▶ Required action:
Go through the data and report each line that holds the string "beside".

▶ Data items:
********

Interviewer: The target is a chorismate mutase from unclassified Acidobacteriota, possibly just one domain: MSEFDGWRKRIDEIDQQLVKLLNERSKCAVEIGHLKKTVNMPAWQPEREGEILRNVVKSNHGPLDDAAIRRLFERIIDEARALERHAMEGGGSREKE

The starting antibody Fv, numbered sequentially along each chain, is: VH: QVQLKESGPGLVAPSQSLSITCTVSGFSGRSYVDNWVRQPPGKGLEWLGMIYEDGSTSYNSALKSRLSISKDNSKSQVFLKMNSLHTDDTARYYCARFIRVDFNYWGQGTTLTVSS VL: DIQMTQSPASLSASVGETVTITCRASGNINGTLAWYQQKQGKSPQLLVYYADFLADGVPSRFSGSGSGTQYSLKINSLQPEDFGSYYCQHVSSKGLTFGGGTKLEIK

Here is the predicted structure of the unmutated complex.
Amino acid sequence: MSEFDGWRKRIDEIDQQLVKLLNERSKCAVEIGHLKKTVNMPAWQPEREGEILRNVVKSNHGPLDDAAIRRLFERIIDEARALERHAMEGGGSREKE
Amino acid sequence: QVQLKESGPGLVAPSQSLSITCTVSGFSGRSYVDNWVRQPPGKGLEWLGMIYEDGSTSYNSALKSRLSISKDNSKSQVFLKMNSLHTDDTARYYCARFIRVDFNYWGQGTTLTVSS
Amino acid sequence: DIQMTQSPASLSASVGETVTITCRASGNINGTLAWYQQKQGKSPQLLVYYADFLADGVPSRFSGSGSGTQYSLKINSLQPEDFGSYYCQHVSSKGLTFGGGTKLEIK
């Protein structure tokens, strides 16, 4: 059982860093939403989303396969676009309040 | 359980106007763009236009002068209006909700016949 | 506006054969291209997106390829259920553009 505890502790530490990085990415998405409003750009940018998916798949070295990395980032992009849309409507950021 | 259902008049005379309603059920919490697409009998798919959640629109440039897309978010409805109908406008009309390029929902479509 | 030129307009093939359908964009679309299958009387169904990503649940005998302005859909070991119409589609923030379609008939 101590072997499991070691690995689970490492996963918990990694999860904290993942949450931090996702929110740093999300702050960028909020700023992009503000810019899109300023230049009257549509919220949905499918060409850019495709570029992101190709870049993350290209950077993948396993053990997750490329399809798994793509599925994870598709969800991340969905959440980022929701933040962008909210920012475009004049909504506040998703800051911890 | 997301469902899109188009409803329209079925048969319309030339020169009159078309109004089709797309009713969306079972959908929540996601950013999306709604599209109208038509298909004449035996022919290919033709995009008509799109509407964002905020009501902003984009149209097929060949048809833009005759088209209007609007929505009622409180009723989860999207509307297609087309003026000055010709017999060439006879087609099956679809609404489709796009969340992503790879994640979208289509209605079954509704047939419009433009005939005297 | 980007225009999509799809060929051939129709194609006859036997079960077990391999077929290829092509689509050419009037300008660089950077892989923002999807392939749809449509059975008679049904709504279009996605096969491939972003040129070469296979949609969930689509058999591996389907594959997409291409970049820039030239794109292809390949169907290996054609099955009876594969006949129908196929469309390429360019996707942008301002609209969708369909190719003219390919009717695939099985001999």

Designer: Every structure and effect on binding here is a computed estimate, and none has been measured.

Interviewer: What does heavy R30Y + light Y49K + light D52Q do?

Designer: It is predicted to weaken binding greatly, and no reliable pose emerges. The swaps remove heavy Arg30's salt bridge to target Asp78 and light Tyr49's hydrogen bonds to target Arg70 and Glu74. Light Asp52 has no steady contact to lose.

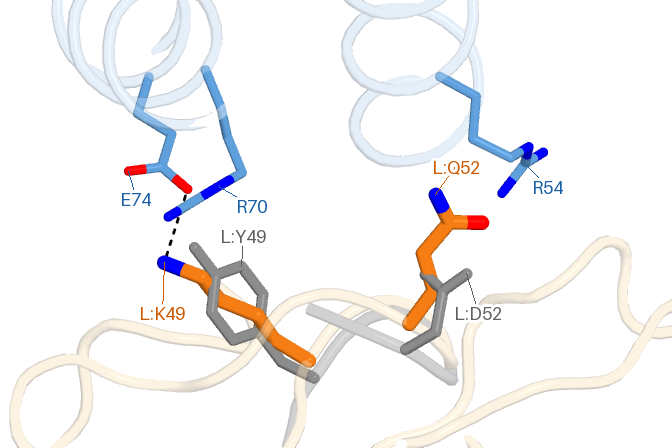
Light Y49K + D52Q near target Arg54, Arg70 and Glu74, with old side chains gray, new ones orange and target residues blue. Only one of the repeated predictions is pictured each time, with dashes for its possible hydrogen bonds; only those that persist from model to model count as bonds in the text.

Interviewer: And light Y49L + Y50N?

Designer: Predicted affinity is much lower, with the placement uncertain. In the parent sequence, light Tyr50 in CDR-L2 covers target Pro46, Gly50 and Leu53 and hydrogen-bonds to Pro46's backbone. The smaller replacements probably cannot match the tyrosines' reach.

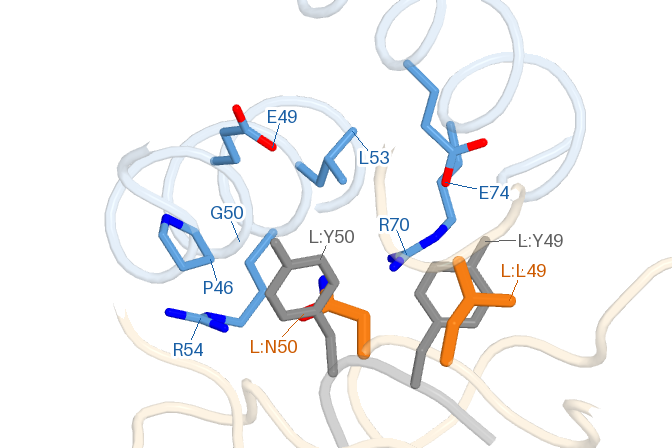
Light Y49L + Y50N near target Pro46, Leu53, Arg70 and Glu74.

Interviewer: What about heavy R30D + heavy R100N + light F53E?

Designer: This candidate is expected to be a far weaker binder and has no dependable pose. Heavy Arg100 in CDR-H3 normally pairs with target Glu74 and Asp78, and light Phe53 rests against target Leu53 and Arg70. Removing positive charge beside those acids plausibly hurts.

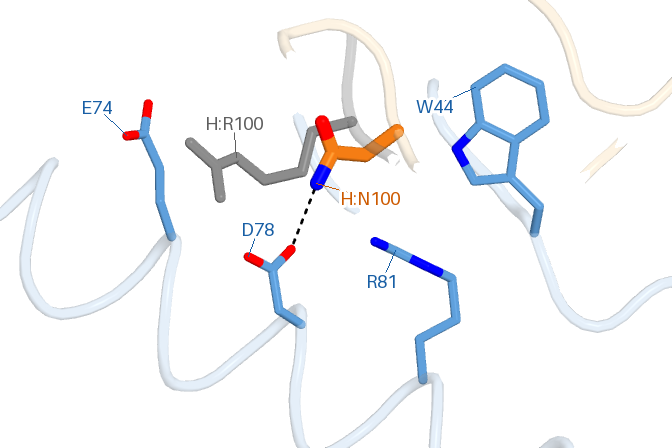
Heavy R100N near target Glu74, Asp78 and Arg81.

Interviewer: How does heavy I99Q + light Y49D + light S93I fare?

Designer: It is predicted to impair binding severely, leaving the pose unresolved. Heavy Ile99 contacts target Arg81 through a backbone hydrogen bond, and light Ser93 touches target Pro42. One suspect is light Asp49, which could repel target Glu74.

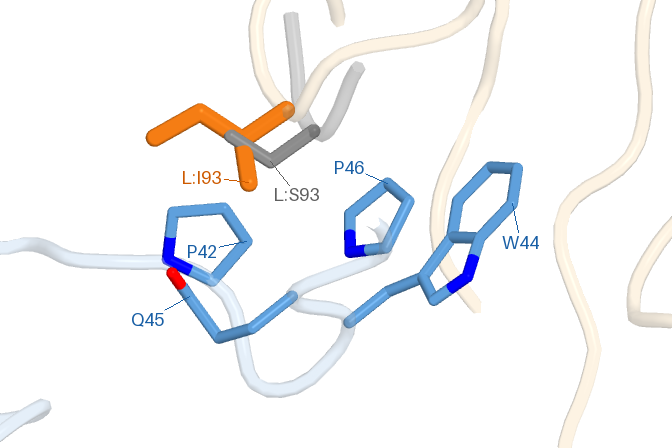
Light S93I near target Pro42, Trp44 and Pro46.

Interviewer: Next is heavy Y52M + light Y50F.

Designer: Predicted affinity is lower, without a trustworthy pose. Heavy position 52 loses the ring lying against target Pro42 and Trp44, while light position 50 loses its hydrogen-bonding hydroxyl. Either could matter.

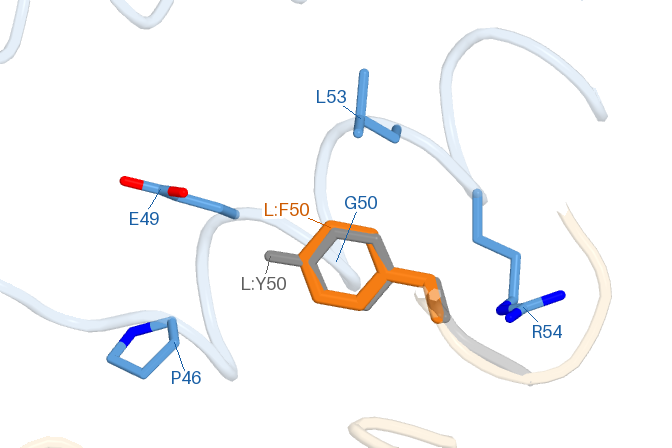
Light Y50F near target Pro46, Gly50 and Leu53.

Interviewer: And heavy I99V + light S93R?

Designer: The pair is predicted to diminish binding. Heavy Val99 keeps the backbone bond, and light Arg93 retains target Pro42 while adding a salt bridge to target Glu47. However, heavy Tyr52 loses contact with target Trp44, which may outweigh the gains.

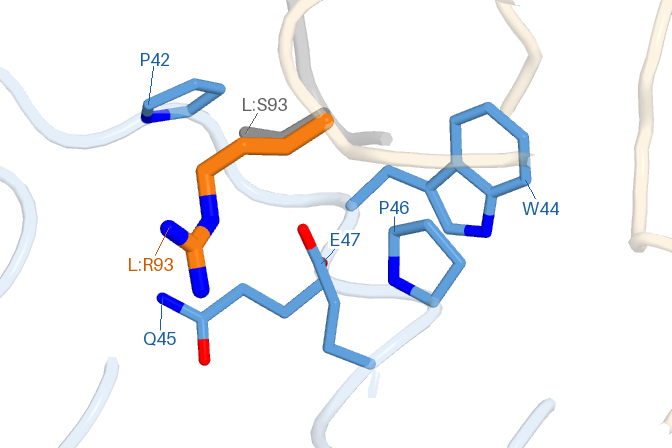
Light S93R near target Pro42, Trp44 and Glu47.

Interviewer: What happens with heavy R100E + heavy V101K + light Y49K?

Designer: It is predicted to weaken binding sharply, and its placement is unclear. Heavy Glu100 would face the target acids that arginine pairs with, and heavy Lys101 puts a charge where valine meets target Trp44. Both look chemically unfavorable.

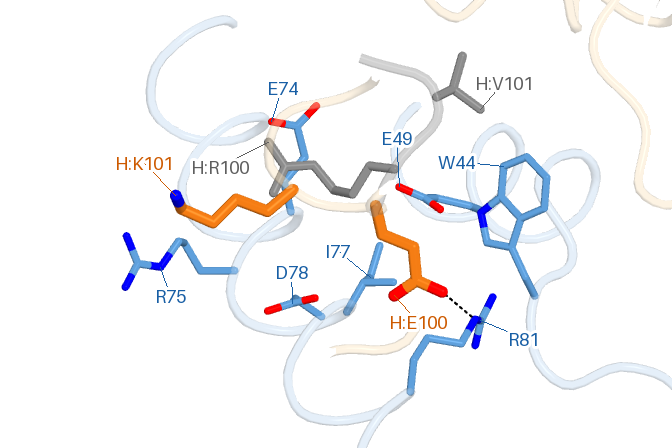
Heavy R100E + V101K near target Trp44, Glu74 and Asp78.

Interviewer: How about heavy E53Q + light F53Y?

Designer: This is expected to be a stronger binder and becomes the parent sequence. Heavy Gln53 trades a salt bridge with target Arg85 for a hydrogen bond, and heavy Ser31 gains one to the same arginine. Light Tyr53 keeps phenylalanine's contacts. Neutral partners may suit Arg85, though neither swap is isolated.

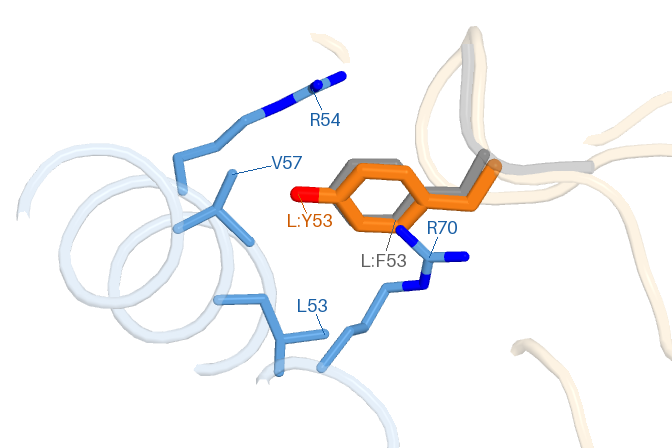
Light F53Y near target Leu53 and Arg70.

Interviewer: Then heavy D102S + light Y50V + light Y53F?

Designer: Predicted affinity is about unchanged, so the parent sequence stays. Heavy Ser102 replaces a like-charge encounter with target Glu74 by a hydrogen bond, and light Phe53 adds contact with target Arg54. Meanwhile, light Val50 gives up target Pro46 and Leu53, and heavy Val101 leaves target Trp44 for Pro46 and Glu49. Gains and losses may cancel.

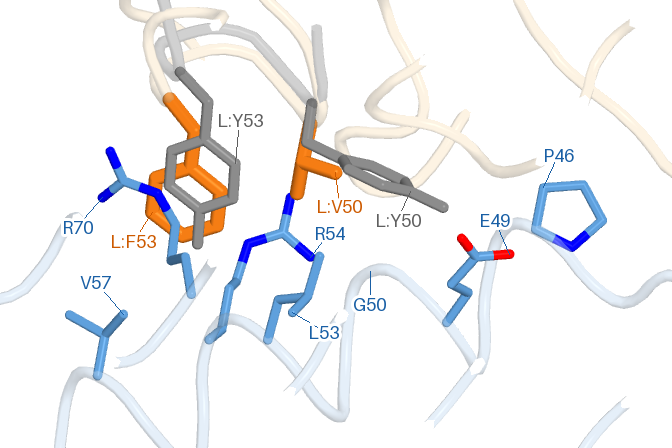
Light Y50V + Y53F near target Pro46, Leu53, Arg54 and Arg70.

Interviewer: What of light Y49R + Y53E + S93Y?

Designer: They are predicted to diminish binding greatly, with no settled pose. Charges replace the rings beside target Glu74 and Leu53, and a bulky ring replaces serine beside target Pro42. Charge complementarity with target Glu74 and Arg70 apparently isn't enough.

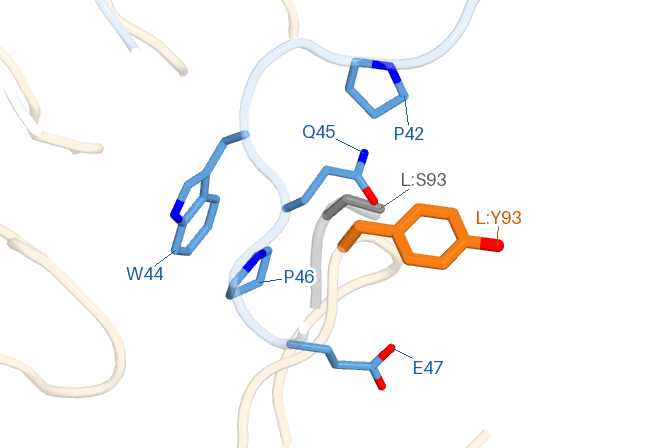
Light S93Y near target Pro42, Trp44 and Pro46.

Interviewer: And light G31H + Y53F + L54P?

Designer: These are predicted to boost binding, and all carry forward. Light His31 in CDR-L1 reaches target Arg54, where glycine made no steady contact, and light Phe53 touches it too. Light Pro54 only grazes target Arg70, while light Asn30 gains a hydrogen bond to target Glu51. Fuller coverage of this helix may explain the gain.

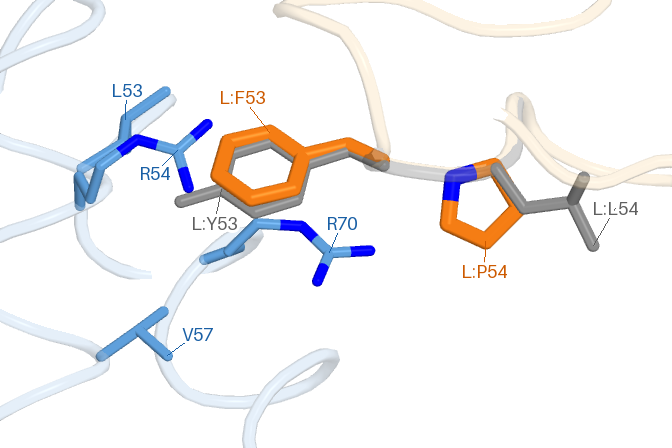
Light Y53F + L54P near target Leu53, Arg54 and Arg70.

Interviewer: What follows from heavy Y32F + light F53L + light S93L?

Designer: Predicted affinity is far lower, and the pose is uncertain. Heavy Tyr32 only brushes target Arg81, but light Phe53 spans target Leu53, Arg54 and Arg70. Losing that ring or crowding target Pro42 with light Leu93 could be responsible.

********

▶ Solution for this exercise:
Designer: This candidate is expected to be a far weaker binder and has no dependable pose. Heavy Arg100 in CDR-H3 normally pairs with target Glu74 and Asp78, and light Phe53 rests against target Leu53 and Arg70. Removing positive charge beside those acids plausibly hurts.
Designer: They are predicted to diminish binding greatly, with no settled pose. Charges replace the rings beside target Glu74 and Leu53, and a bulky ring replaces serine beside target Pro42. Charge complementarity with target Glu74 and Arg70 apparently isn't enough.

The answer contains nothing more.